Los retos de cara al próximo año no me los he planteado. Solo me gustaría volver a plazas donde este año he disfrutado como Zamora, Soria, Vistalegre, Villarcayo o Babilafuente. Además de quitarme la espinita de pisar la plaza de La Flecha y de volver a actuar en Corella, donde di mi peor versión con un toro que no se arrancaba y no pude mostrar lo que tenía dentro. Y bueno, reventar Burgos sería increíble. A muchos les puede extrañar que no haya puesto Zaragoza. No es que la haya cogido manía o que no quiera volver. Pero creo que el poder estar allí lo decidirá mi actuación durante la temporada. Este año me dieron la oportunidad y creo que dejé mi sello en el ruedo. Ojalá este año pueda seguir a ese nivel y me vuelva a ganar la oportunidad de estar allí.

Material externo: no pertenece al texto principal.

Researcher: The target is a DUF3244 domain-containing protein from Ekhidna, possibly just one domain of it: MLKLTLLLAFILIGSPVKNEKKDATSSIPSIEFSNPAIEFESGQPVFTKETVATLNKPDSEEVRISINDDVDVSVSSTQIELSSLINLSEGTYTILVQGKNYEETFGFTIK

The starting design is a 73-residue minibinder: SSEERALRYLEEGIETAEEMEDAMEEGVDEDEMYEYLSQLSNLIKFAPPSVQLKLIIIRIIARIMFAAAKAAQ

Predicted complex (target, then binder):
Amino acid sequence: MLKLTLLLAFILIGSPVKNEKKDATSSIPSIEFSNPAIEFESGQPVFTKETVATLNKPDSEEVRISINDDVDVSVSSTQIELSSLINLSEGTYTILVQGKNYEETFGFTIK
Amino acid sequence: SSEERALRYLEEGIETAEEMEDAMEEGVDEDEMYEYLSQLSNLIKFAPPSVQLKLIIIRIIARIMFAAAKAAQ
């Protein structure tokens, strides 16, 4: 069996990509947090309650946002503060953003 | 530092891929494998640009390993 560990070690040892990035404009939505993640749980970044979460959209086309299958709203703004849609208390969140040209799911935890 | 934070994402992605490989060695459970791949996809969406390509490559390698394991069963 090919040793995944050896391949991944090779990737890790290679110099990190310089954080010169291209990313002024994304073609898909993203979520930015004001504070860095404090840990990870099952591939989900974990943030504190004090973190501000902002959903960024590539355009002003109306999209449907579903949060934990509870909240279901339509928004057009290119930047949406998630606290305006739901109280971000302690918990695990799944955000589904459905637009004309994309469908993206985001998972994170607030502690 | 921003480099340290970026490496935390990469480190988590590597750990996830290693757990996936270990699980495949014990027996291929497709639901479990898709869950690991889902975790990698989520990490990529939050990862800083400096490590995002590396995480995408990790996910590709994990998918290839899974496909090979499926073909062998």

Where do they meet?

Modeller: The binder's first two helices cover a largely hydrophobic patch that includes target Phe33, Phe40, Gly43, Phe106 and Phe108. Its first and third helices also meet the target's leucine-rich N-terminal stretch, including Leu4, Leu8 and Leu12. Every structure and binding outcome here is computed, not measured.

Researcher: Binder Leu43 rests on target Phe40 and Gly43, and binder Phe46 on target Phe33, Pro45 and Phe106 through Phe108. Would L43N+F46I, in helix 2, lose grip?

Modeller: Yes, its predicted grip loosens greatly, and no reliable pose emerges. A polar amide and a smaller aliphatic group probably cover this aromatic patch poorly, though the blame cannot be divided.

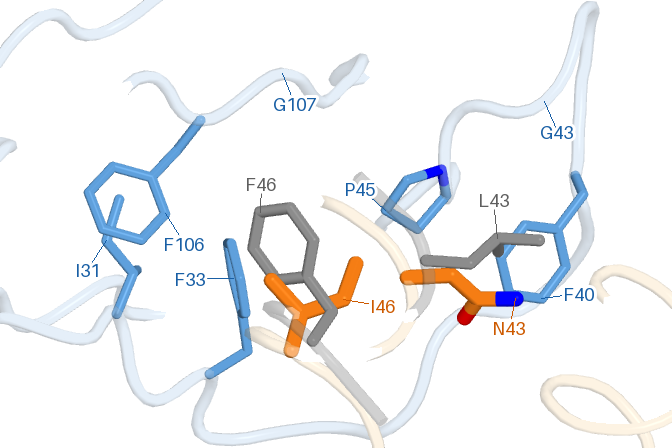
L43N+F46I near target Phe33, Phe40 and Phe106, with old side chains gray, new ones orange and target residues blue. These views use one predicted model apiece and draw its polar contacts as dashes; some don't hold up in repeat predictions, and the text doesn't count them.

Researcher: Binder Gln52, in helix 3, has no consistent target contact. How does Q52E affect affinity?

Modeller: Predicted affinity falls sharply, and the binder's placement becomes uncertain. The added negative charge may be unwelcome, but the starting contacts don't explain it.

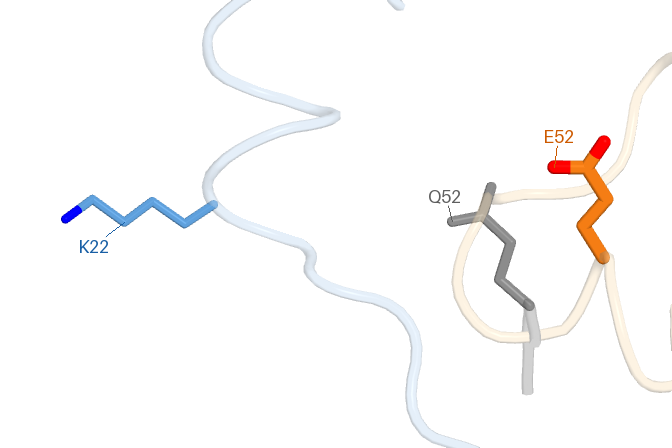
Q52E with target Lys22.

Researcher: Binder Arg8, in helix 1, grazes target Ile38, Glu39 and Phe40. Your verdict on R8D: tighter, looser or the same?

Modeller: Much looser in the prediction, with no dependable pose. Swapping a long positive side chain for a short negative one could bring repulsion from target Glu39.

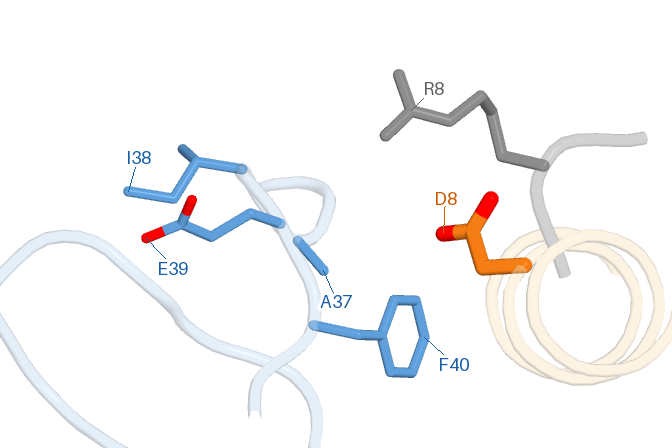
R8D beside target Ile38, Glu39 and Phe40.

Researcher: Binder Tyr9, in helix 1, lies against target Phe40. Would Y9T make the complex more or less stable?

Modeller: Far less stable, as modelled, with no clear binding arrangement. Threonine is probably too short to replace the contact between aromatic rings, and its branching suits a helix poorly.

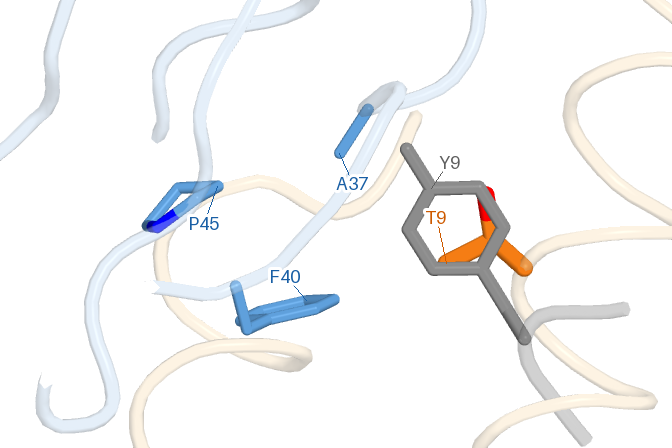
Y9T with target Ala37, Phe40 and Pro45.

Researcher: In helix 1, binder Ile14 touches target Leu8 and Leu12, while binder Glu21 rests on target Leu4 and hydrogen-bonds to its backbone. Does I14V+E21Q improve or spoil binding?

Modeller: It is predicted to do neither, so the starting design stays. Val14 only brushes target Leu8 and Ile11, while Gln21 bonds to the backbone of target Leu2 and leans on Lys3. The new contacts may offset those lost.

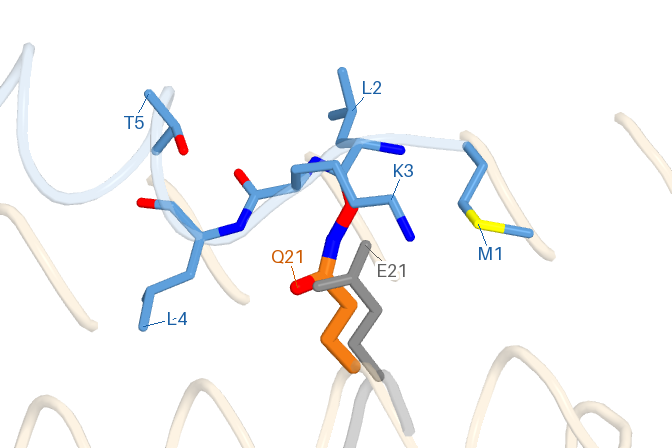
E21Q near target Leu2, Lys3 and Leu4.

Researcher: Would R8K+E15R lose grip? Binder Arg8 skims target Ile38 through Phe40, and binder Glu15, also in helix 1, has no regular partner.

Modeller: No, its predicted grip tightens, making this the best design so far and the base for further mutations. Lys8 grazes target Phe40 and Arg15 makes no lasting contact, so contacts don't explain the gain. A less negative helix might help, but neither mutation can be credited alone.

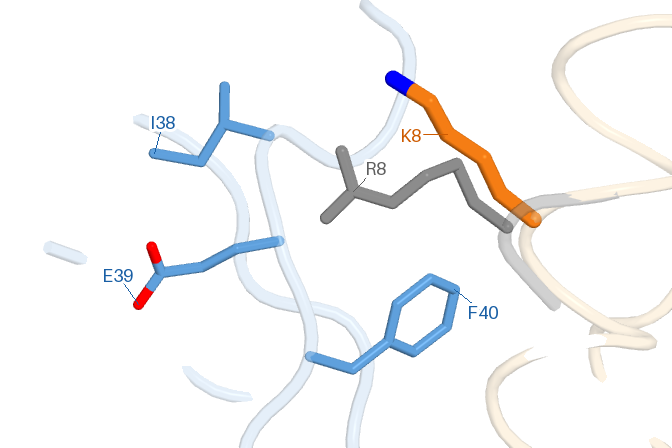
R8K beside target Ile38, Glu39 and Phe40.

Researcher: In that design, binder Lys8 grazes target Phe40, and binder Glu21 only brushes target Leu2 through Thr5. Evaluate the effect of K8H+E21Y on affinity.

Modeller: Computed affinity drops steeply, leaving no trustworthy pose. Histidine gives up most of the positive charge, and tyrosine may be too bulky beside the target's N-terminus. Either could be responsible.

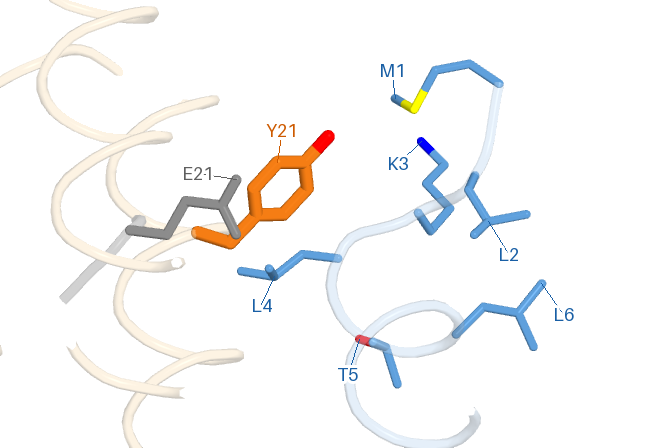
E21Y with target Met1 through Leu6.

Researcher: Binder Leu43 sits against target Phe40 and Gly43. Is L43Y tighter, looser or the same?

Antes de cerrar la entrevista quiero aprovechar, primero, para agradecerles por hacerme esta entrevista y dar voz a mis palabras. Y segundo, para volver hacer hincapié en el tema de valorar a los recortadores. Señores empresarios, me da igual que sean los de Tauroemocion, Toro Duero, Talento Castellano, Tororecorte, Astauro, Ruedo Arte, Team Toro o Toropasión. ¿No creéis que ha llegado la hora de que nos valoréis como se merece, dándonos unas subvenciones dignas según la plaza en la que actuemos? No se puede cobrar lo mismo en un pueblo de Burgos, como es Lerma, que en la capital del festejo popular, Zaragoza. No se puede comprender que a día de hoy no estemos dados de alta en la Seguridad Social. Banderilleros, Mozos de Espada o el toreo cómico cotizan y tienen unas bases para ello, tienen un paro y unas condiciones laborables dignas. Y nosotros… Una mano delante y otra detrás. Y encima pasándonos los cuernos de los toros por el pecho, a centímetros del corazón. ¡Valoradnos señores empresarios, valoradnos!

P. Agradecemos su sinceridad y amabilidad. Suerte para el próximo año. 

R. Muchas gracias de nuevo y un fuerte abrazo. 

«Aguilucho» al quiebro en su plaza, Burgos. Sergio Reglero.